Key takeaways for the rest of the 2026 season
If you’re trying to figure out how this ends, stop looking at the "Form" column and start looking at the schedule and injury lists. Arsenal has the best defensive xG in the league (0.62 per game), which is usually the hallmark of a champion.
Manchester United and Chelsea are in the middle of managerial transitions—Liam Rosenior at Chelsea and a post-Amorim era at United—which makes them total wildcards for the Champions League spots.
- Check the xG Over-performance: Watch Aston Villa. If their luck turns, they could slide down the table fast.
- Fade the Bottom Three: Unless Wolves or Burnley pull off a "Great Escape" miracle, the relegation spots might be decided by March.
- Watch the "Sunderland Effect": Sunderland’s 10th place isn't a fluke; they have the 5th best defensive record in the league. They are legit.
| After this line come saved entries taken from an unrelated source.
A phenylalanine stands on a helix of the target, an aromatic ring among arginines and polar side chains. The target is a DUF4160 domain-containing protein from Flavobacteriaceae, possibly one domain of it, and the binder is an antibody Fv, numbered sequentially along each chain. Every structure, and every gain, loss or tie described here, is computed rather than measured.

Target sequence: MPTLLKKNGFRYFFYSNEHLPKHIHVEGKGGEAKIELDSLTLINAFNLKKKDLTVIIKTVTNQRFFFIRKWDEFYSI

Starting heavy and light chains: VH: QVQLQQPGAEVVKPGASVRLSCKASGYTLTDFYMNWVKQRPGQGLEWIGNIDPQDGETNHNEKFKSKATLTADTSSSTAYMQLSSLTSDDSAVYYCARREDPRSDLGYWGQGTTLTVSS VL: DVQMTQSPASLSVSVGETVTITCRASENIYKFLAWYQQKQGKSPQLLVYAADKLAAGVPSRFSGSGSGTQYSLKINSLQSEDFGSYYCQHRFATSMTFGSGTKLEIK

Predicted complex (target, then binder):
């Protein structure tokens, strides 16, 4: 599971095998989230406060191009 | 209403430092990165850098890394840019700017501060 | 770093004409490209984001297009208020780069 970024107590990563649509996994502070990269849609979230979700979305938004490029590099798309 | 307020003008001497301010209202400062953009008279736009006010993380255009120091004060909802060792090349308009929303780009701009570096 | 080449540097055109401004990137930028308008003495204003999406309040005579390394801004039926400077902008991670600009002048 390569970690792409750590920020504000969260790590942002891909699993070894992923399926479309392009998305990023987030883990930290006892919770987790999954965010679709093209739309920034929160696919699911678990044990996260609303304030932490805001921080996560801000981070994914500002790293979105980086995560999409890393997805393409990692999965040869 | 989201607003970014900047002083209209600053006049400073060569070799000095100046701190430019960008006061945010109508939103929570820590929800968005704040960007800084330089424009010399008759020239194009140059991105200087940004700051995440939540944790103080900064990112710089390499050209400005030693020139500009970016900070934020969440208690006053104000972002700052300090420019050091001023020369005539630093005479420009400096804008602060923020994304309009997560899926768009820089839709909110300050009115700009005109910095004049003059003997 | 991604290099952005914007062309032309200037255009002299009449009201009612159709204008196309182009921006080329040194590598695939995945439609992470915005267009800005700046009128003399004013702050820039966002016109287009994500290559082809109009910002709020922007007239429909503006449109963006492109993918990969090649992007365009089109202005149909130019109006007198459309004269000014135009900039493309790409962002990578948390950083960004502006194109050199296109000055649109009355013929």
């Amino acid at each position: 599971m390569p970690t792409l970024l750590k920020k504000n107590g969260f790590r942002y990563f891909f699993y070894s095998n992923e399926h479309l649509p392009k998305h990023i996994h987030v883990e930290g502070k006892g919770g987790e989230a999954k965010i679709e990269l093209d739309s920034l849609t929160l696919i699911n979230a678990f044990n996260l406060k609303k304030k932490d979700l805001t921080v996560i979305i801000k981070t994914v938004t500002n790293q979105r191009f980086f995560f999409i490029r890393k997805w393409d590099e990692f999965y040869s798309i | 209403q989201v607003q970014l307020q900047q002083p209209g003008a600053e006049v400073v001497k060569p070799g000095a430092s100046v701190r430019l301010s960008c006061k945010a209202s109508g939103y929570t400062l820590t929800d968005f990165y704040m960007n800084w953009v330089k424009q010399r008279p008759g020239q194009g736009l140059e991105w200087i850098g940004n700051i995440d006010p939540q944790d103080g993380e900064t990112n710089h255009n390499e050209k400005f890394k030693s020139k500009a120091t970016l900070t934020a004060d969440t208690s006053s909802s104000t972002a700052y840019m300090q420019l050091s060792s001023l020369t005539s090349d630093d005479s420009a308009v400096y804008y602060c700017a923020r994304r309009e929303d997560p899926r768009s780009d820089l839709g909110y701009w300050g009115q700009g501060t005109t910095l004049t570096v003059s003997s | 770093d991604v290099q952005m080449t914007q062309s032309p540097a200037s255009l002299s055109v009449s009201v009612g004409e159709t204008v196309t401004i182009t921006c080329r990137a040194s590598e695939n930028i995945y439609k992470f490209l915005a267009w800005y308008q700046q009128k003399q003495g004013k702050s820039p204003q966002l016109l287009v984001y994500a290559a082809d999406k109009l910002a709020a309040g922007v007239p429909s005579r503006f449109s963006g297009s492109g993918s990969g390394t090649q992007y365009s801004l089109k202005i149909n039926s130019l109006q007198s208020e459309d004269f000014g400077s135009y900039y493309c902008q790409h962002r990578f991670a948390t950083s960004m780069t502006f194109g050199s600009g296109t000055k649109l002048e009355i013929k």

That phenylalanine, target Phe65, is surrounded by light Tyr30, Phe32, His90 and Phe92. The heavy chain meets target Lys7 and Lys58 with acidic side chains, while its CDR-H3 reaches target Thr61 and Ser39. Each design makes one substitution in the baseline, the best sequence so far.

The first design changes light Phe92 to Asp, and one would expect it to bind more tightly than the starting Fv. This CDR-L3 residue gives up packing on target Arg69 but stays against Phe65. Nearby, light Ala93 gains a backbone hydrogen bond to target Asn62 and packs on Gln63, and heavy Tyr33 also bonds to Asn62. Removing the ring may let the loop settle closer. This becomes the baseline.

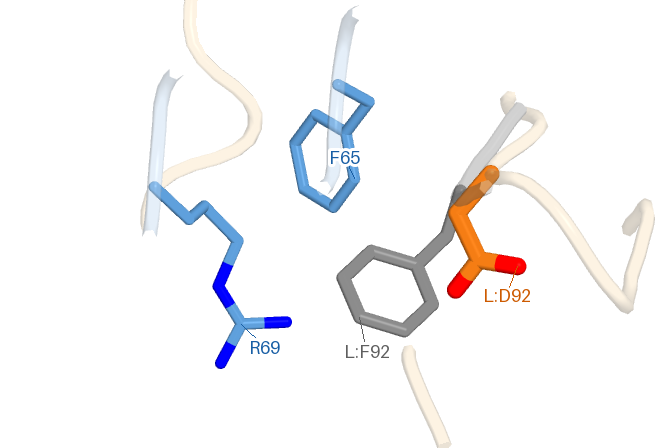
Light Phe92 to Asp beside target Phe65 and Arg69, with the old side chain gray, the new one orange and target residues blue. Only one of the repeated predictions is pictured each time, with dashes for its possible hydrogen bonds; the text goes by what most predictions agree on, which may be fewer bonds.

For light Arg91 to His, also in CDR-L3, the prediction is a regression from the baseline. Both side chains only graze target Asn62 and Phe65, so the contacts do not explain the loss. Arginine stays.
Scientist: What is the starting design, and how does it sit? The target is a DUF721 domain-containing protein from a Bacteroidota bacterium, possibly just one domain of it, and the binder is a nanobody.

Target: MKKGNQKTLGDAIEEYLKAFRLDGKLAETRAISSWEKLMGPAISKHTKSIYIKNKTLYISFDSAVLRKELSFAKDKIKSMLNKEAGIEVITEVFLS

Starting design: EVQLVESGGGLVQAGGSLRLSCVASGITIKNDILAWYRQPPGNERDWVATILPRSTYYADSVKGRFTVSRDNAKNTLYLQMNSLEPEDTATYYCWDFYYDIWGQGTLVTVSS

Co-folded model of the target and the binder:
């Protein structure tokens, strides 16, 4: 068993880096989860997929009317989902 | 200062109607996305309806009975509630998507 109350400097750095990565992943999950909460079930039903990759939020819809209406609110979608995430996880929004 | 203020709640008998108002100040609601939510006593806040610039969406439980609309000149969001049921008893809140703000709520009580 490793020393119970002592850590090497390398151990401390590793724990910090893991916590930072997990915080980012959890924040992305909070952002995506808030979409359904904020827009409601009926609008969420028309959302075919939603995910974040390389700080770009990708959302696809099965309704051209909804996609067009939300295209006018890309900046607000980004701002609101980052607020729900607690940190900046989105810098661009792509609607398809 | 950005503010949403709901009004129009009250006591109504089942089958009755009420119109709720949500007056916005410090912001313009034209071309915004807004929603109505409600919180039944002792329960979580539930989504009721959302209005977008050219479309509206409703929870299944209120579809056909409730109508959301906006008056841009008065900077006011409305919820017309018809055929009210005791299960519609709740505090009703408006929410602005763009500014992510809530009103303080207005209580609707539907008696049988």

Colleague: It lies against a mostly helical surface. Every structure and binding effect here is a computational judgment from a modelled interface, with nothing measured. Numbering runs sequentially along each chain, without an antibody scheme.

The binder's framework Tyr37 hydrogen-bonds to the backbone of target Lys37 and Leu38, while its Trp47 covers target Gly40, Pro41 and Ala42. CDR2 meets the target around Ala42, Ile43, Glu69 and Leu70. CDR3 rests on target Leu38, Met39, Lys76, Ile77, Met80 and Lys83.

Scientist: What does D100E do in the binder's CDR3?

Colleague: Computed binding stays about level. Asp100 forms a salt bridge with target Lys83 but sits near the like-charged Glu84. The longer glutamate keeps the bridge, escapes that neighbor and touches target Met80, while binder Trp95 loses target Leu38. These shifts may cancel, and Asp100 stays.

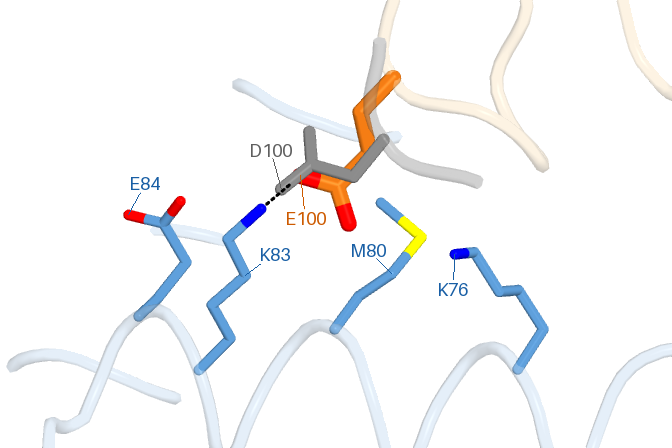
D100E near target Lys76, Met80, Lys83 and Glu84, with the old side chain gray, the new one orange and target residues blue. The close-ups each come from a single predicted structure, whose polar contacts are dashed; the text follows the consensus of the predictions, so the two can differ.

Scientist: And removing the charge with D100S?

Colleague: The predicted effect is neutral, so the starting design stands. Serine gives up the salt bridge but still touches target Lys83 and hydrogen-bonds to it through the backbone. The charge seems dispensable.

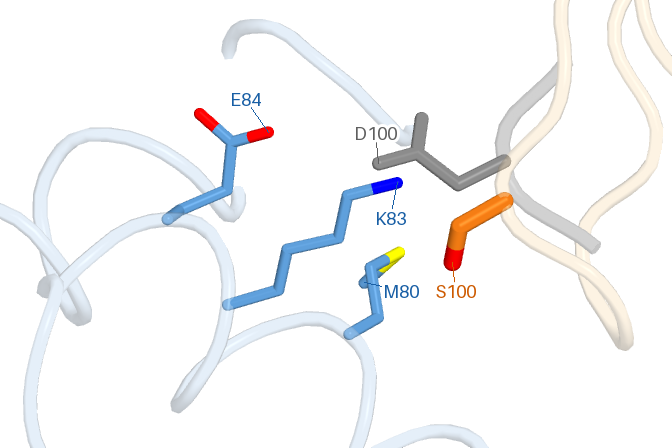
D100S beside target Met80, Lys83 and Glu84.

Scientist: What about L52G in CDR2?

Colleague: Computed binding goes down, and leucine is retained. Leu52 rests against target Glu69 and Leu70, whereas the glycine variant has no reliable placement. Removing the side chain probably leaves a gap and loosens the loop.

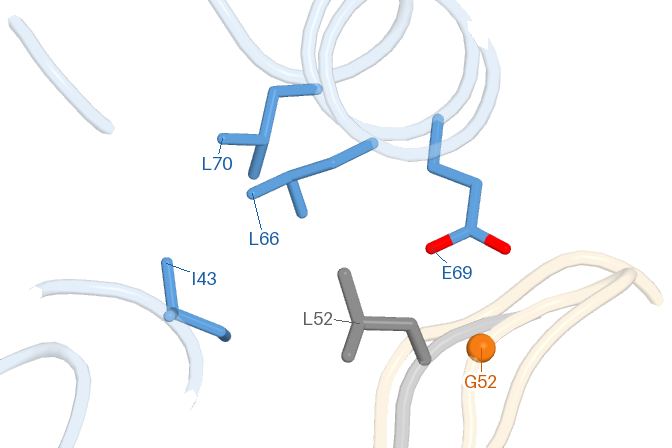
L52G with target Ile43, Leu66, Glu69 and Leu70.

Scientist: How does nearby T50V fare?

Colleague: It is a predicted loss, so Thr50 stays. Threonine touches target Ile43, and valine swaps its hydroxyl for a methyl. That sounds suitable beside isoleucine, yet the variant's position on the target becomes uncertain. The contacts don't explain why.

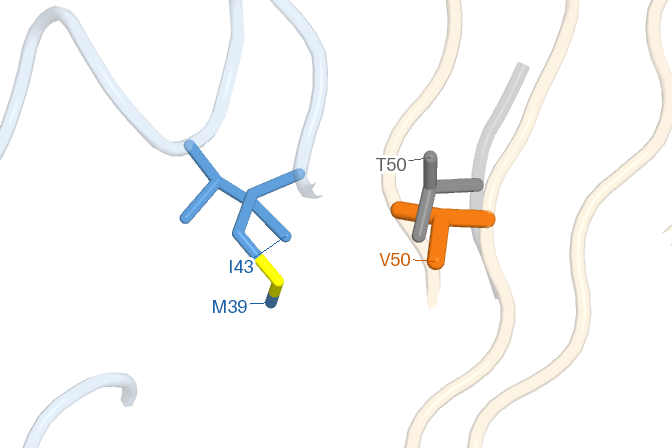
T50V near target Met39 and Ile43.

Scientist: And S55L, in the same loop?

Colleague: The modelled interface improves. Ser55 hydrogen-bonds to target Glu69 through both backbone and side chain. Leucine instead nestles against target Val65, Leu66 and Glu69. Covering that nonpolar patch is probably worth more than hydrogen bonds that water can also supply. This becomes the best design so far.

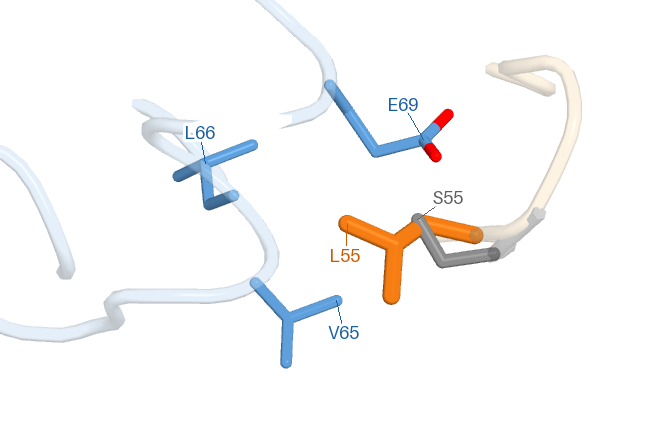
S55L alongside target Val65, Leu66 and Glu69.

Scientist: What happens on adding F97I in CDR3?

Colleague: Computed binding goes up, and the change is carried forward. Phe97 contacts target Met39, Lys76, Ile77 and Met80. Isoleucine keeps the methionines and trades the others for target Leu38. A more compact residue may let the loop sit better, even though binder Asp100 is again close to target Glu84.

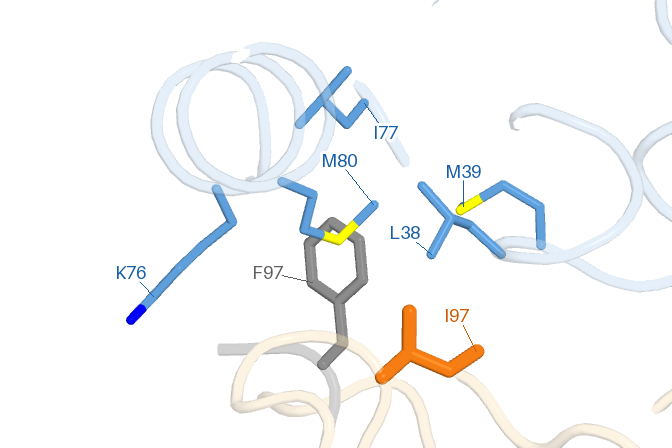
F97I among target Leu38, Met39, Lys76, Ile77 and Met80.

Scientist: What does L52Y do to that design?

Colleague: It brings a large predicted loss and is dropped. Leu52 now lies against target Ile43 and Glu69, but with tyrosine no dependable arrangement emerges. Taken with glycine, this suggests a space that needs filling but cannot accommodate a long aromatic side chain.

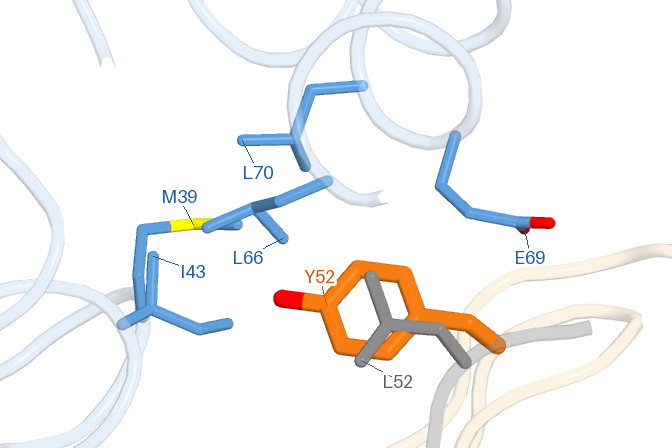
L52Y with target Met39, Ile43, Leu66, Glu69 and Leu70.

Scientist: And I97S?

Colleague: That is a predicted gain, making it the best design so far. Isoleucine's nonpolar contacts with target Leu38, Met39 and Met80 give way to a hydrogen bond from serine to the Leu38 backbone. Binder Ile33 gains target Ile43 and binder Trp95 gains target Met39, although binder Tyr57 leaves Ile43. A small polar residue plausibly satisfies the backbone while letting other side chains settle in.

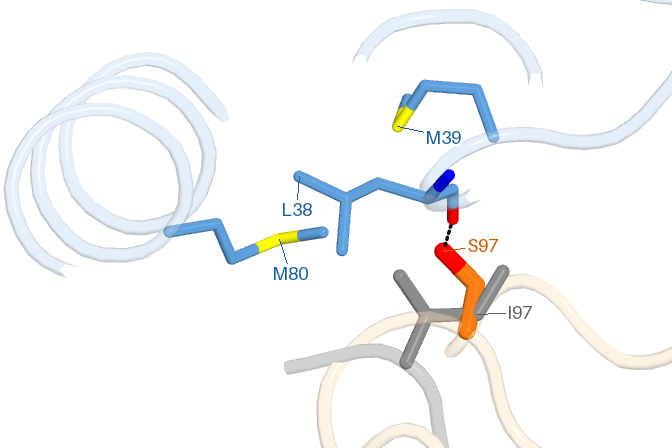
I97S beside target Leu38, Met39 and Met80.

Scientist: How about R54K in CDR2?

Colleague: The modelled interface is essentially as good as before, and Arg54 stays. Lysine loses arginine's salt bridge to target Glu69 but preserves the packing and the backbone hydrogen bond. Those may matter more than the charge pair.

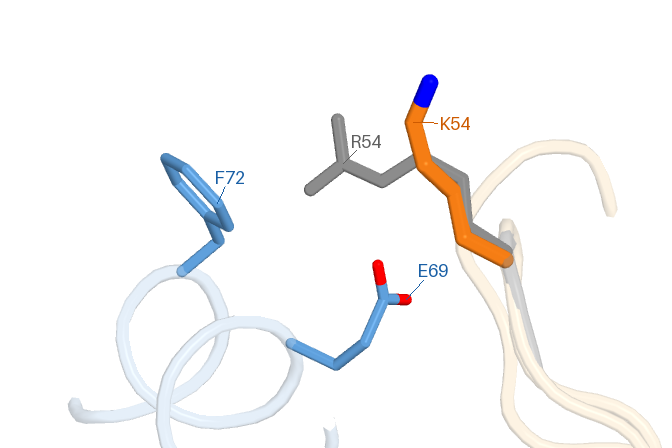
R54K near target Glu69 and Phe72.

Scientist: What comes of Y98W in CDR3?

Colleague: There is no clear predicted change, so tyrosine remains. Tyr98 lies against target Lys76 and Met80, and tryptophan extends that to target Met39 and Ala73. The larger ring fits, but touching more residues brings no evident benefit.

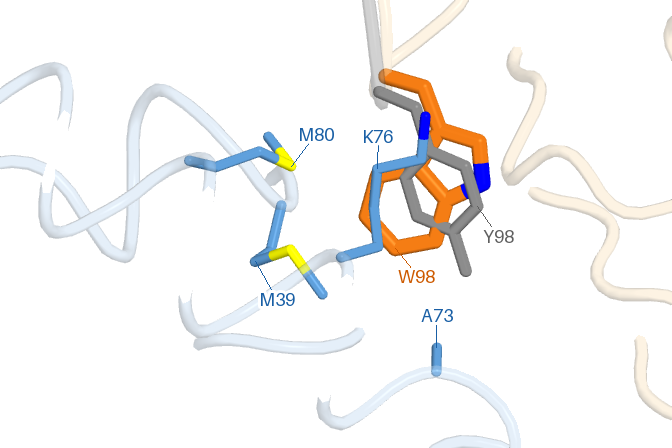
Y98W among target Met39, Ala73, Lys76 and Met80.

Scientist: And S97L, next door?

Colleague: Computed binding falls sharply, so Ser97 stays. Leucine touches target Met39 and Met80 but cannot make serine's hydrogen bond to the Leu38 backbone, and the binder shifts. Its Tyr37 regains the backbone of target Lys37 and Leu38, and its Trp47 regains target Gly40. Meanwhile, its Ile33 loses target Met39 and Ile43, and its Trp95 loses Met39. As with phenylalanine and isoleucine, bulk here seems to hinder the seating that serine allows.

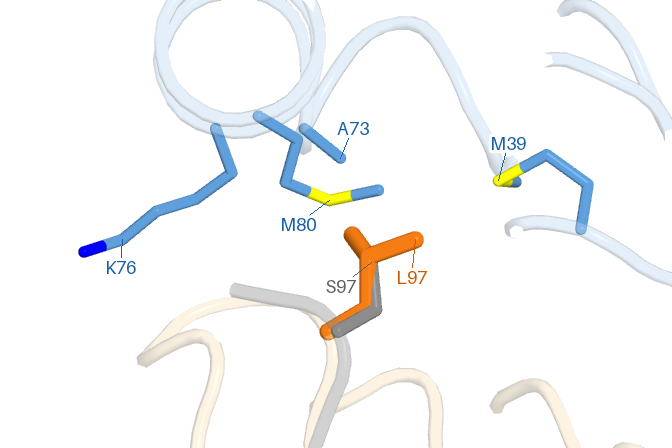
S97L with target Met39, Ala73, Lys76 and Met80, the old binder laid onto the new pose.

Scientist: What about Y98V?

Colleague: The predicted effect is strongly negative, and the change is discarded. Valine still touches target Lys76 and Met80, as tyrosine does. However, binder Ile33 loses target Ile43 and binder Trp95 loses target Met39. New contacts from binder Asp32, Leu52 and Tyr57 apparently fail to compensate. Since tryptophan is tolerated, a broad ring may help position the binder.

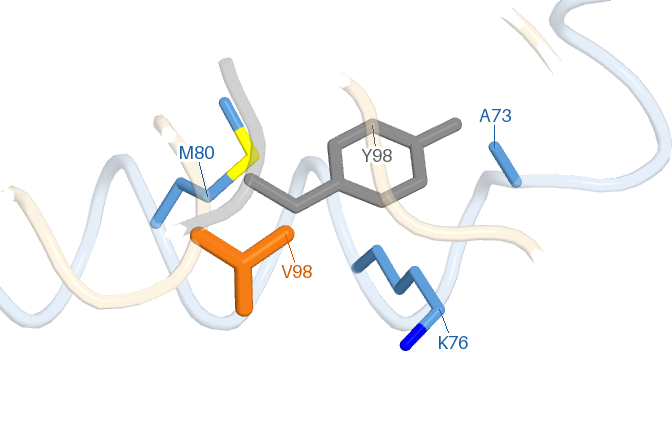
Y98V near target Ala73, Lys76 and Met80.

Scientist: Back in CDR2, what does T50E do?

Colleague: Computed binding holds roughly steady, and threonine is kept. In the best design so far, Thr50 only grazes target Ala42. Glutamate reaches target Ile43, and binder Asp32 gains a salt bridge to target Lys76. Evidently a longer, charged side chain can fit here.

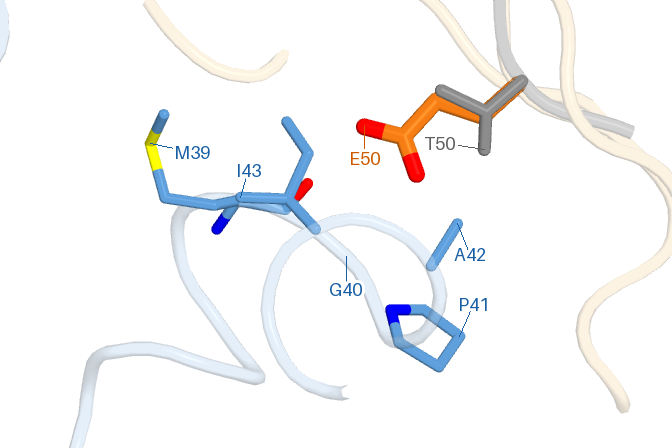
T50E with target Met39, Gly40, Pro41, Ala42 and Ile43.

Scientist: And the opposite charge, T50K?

The smart move right now is to keep an eye on the gap between 5th and 15th. It’s only seven points. One bad week and a team like Crystal Palace or Tottenham could find themselves in a genuine crisis.
Start tracking the "High Press" success rates for the top four. Arsenal leads the league in turnovers forced in the final third, and that’s why David Raya has 10 clean sheets. As long as they keep the ball away from their own box, they remain the favorites to finally lift the trophy in May.